In a character driven story, the protagonist needs a goal to push the story through. There’s something tangible that the character is trying to achieve that either they succeed in the end or they fail, but that goal needs to be established. What that goal is can be literally anything so long as the writer can create an engaging and entertaining story from it. But that goal also requires motivation for the protagonist and their allies to make it worth pursuing. Rarely does a person pursue a goal with no purpose behind it. Often the motivation for achieving said goal is more valuable than the goal itself. But creating the two in tandem is key to creating an exciting and emotionally resonant story.

Mild Spoilers: The Reckoners #1 Steelheart and Magnus Chase and the Gods of Asgard #3 – The Ship of the Dead

The challenge though, for most authors, is making a goal for the protagonists and friends (maybe not friends but allies or a team of sorts) that feels like it’s worth telling a story about. Often to make a goal feel important to the audience is making it something people can understand or relate to. It can be a story of love, vengeance, saving the day, or literally anything so long as the audience can understand and appreciate why someone would go through the effort of achieving that goal. The simple example that most people can understand is the idea of saving the day. If the protagonist doesn’t push forward and try to achieve the goal, a lot of people could die.

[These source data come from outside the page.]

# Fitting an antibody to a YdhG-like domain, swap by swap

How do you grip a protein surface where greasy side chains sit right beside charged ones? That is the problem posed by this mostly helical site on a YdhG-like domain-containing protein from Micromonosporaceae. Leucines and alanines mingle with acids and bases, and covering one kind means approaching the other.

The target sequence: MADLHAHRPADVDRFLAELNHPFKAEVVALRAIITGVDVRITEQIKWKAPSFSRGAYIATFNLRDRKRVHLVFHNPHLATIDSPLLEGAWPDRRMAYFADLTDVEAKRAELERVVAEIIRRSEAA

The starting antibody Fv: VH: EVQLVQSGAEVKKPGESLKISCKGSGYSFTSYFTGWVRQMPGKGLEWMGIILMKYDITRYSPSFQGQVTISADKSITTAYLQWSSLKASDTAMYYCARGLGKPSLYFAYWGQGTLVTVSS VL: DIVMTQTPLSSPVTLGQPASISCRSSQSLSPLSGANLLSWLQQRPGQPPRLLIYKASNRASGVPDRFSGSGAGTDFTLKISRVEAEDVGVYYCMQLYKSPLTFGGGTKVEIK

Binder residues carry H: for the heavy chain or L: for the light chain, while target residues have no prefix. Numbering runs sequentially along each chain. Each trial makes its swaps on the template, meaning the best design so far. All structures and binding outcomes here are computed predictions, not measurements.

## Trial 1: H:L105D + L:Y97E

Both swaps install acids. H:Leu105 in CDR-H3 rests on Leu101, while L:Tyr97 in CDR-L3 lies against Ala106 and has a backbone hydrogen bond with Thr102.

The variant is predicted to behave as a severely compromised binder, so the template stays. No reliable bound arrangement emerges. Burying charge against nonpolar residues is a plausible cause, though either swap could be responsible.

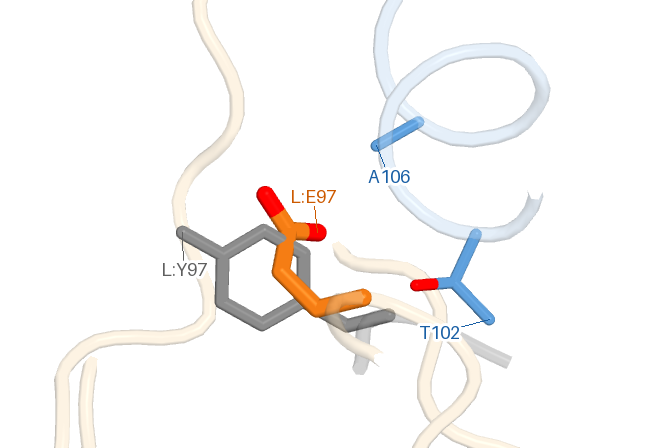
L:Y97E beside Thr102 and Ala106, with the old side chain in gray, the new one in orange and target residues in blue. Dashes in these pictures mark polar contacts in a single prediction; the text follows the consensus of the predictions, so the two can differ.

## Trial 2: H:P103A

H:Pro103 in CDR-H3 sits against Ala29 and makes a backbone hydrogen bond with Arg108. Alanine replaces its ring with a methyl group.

But a goal of saving the world is not enough to quite justify or keep an audience’s interest. It’s a generic goal that serves as something to work towards but not quite a reason to drive a character towards that goal. That’s where motivation to achieve that goal is vital. Motivation is a very emotional concept often incorrectly assumed to be the same as discipline. Motivation can be fleeting but often it comes from inspiration or some emotional response to the situation. Saving the world, for instance, is a generic goal that is easy to understand but not necessarily really feel attached to. Now if the protagonist is saving the world to protect their family, their love interest, their friends or something they really care about, the audience will often feel the tension when the protagonist struggles towards that goal. If the protagonist fails, the people they care about could die and that is far more emotionally resonant than just the broad and general concept of the world.

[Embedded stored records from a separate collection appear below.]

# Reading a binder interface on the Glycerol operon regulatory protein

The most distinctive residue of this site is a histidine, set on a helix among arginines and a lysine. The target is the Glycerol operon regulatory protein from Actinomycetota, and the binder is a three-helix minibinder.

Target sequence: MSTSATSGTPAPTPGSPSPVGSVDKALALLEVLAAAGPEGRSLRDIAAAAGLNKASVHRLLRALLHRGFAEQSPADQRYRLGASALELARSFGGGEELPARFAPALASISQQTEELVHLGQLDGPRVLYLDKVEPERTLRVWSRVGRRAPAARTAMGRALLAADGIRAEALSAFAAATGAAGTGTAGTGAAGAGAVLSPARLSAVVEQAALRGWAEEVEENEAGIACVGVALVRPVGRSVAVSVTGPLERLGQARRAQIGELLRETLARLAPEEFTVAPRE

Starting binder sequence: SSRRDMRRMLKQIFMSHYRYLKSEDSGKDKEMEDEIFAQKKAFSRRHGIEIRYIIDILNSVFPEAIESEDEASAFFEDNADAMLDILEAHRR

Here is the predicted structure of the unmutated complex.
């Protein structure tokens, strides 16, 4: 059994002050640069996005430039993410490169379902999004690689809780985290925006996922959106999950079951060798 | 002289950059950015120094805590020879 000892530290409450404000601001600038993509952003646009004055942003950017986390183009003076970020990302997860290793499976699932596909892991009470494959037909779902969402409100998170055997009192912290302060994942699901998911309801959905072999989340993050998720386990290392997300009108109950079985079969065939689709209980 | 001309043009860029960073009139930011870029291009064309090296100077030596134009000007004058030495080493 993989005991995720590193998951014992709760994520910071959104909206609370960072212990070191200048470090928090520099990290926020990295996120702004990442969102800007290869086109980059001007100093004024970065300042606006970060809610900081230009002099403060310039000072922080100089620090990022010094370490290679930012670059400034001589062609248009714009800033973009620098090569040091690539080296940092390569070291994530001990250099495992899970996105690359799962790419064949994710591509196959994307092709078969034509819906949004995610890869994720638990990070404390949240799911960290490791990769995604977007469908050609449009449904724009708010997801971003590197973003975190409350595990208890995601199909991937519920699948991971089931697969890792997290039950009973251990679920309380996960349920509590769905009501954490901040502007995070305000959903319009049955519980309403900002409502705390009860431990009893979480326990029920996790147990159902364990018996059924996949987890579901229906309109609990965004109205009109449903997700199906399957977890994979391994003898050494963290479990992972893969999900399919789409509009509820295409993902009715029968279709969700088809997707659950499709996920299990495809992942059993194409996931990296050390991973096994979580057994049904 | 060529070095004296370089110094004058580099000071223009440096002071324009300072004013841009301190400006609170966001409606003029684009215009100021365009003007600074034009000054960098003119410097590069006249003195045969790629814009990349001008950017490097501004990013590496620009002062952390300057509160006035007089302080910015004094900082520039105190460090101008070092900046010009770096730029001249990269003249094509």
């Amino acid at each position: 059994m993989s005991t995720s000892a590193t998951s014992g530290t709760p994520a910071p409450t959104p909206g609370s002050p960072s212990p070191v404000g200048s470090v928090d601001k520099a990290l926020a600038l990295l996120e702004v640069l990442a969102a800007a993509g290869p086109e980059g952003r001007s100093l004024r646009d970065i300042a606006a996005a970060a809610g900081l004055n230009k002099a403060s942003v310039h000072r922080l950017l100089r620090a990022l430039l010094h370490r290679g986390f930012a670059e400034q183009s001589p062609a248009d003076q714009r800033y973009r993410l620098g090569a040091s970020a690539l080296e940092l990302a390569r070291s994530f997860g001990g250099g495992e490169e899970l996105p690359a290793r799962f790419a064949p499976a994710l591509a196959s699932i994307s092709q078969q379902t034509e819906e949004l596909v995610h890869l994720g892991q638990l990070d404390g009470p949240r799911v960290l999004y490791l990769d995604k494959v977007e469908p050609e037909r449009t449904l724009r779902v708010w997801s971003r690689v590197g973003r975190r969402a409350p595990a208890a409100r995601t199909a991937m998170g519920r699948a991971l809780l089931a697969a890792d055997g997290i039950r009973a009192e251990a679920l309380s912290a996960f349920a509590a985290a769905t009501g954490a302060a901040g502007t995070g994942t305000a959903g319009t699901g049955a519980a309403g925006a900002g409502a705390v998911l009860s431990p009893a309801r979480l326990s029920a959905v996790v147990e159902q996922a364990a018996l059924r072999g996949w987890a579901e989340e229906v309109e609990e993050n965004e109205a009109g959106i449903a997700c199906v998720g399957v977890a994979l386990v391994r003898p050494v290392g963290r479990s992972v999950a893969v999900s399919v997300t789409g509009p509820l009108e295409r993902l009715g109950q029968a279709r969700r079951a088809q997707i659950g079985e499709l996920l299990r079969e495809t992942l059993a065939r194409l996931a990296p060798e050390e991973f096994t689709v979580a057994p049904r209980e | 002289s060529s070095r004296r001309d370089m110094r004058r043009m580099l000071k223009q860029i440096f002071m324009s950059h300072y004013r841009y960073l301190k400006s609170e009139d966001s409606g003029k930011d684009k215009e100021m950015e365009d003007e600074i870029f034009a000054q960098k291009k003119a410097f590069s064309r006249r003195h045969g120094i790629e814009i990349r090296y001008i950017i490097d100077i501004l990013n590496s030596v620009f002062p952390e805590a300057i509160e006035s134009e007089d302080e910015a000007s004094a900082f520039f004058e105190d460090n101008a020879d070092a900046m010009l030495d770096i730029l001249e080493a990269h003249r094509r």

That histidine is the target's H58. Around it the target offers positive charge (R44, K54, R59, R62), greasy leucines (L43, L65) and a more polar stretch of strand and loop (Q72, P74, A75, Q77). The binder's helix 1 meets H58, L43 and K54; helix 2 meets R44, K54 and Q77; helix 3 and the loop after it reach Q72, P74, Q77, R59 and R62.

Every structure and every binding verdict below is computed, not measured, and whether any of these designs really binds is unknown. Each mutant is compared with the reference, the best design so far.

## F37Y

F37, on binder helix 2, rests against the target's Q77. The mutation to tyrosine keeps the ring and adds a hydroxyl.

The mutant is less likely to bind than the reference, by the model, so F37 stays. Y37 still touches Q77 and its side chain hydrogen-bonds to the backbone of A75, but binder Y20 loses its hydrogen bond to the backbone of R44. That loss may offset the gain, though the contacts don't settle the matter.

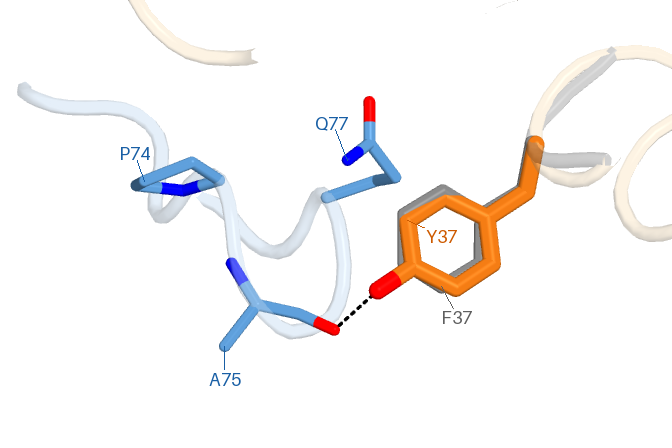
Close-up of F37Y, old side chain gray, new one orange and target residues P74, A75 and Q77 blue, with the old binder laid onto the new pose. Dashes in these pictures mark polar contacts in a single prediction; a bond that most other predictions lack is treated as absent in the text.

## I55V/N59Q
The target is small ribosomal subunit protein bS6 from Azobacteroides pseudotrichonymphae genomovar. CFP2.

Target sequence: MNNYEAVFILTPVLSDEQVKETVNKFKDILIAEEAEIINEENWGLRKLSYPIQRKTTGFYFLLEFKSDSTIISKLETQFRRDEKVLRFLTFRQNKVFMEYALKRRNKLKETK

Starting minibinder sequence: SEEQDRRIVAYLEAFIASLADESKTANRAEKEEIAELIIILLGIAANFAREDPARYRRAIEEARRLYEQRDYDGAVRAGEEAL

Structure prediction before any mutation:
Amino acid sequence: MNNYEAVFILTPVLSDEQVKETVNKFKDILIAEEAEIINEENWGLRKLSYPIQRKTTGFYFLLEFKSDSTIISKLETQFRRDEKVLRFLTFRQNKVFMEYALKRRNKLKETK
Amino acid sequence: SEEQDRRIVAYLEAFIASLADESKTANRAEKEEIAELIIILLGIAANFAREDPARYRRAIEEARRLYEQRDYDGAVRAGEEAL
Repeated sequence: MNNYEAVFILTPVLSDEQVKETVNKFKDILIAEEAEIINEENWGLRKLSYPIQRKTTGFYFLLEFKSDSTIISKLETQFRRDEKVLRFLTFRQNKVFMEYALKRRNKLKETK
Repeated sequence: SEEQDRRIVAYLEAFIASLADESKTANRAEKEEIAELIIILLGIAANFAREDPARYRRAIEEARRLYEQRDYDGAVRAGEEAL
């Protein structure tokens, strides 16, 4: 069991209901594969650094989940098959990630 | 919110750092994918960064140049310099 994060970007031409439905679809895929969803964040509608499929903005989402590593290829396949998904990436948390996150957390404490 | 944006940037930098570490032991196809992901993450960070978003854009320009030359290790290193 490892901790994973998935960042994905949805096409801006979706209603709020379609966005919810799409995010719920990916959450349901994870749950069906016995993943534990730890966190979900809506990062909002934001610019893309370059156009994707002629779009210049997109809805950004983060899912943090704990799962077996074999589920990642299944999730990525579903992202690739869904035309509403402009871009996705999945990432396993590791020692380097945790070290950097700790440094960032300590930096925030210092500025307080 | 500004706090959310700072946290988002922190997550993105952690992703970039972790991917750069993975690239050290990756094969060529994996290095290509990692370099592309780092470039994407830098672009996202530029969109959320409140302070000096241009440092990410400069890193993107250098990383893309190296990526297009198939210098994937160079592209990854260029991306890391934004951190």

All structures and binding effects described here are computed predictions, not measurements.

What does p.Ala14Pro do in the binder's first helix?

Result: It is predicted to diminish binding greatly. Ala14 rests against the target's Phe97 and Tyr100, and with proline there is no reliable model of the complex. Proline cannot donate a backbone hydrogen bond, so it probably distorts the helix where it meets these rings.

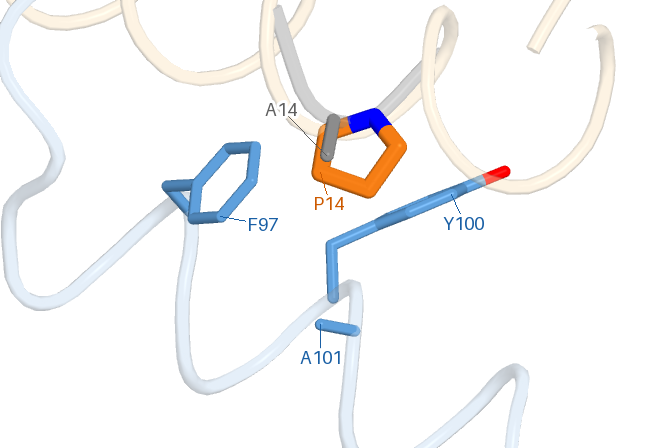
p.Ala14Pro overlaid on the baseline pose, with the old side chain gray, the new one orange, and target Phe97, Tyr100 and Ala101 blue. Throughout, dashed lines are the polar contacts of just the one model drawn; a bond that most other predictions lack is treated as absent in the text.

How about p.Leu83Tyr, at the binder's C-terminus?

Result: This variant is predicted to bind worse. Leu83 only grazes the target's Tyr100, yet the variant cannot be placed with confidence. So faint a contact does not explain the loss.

Having a strong motivation can justify the character’s growth and background when it’s directly connected to the goal of the story. A really good example of this is David Charleston from The Reckoners #1: Steelheart. His ultimate goal is to kill Steelheart because Steelheart killed his father. It’s a very simple goal but the motivation is so emotionally charged for how his father was murdered and the context around it. That sole moment served as David’s motivation to struggle and push against what his world had become. It’s what drives him to learn so much about Epics, how they work, observing their weaknesses, and what their powers can do. Because of all the work and effort David has put into his goal, because of how emotionally connected he is to his motivation for vengeance, it’s easier for the audience to be invested in his story. We want to see him succeed and the tension whenever he could fail is far more palpable because of that.

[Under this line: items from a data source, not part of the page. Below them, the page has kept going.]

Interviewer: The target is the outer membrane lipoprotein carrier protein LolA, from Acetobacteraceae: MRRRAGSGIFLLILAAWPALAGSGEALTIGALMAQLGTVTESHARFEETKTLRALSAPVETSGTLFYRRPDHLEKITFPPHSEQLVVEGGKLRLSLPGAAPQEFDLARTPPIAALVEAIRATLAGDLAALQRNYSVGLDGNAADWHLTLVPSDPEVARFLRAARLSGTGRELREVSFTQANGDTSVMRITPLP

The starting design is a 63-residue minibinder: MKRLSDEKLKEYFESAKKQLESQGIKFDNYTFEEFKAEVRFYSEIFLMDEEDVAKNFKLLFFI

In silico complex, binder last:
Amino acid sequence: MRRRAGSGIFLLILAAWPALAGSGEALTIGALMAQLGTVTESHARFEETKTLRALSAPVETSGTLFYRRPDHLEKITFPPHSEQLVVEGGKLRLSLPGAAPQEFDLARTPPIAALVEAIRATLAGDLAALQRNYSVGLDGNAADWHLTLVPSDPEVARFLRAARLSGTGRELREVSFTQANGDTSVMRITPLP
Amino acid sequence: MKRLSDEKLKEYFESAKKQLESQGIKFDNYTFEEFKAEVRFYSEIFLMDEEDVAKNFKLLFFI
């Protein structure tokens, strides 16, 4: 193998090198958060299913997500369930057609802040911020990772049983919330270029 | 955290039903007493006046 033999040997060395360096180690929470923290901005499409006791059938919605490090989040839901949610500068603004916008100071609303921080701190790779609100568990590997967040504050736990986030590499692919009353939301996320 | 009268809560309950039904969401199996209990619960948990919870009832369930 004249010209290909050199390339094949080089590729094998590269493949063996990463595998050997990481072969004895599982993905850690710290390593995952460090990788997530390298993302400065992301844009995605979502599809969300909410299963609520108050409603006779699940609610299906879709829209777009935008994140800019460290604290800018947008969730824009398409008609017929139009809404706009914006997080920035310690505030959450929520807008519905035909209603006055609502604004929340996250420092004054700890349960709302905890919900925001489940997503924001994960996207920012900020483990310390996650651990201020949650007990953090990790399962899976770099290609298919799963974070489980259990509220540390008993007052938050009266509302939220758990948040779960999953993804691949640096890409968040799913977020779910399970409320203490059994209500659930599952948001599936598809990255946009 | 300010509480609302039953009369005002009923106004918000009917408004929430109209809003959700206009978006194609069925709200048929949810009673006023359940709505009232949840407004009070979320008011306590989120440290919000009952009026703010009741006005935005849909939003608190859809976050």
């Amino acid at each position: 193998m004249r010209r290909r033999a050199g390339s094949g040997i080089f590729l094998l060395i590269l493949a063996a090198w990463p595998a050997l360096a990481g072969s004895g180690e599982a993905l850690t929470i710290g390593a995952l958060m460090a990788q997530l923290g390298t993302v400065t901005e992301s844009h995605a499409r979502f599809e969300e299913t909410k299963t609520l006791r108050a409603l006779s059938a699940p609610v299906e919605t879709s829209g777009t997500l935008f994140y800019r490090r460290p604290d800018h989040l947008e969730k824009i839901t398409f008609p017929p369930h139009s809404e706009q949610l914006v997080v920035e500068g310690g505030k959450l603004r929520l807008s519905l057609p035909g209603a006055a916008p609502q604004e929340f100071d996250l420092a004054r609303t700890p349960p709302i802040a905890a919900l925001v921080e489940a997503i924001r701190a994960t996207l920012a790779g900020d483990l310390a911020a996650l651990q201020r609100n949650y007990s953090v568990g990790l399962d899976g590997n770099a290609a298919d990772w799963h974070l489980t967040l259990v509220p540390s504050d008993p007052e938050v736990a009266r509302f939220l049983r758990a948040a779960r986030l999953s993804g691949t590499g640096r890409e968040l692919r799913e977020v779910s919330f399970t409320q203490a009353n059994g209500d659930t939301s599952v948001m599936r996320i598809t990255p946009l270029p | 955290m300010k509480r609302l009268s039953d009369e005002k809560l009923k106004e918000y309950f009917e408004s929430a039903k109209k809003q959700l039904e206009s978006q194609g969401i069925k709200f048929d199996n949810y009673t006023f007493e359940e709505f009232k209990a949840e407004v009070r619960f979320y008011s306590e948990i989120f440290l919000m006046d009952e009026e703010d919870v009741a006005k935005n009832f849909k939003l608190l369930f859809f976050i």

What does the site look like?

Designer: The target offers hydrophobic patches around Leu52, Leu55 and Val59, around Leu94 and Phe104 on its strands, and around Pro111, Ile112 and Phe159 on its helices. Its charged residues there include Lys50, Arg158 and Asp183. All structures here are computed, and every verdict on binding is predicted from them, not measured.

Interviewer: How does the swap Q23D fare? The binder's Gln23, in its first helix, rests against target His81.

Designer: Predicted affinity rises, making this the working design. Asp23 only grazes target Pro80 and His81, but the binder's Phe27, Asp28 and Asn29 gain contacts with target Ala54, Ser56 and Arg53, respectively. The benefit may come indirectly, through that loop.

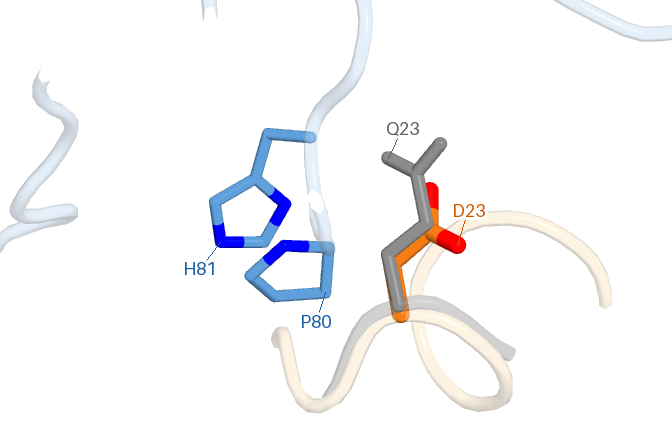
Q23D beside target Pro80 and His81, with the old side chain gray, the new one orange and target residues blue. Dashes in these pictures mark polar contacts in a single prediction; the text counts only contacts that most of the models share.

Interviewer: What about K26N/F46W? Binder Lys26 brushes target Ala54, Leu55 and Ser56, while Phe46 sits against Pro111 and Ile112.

But not only does motivation give reason and excitement to see a protagonist to work towards accomplishing their goal, it also serves to justify why the protagonist IS the protagonist. The motivation towards the goal of the story has to be something emotionally connecting the protagonist to the core of the story, otherwise it can feel a bit lost and unengaging. Magnus Chase in the third book Magnus Chase and The Gods of Asgard #3 – The Ship of The Dead is an example of a protagonist not feeling connected to the conflict. The goal is simple, to stop Loki, but the motivation never really felt separate from that goal. There are several times where Magnus talks about what could be lost if Loki wins but it comes off more as factual rather than something he cares about on a very deep and emotional level. This is despite the fact that Loki was involved in killing Magnus’ mother and effectively ruining his life. It’s a simple motivation however it’s never used as motivation to push the story forward. The story feels more like it’s moving for the sake of the plot as opposed to the protagonist.

Goals and motivations need to be carefully crafted as their central to both the protagonist and the main plot of the story. There’s a reason why stories feel so emotionally impactful, a reason why we root for our heroes to accomplish their goals. That core motivation that drives the story forward comes from the characters and makes it far more relatable to the average member of the audience. We all have goals we want to achieve and often we all struggle to work towards them. Seeing characters struggle and work towards their desires can be inspiring and, I believe, that’s the best purpose a story can achieve.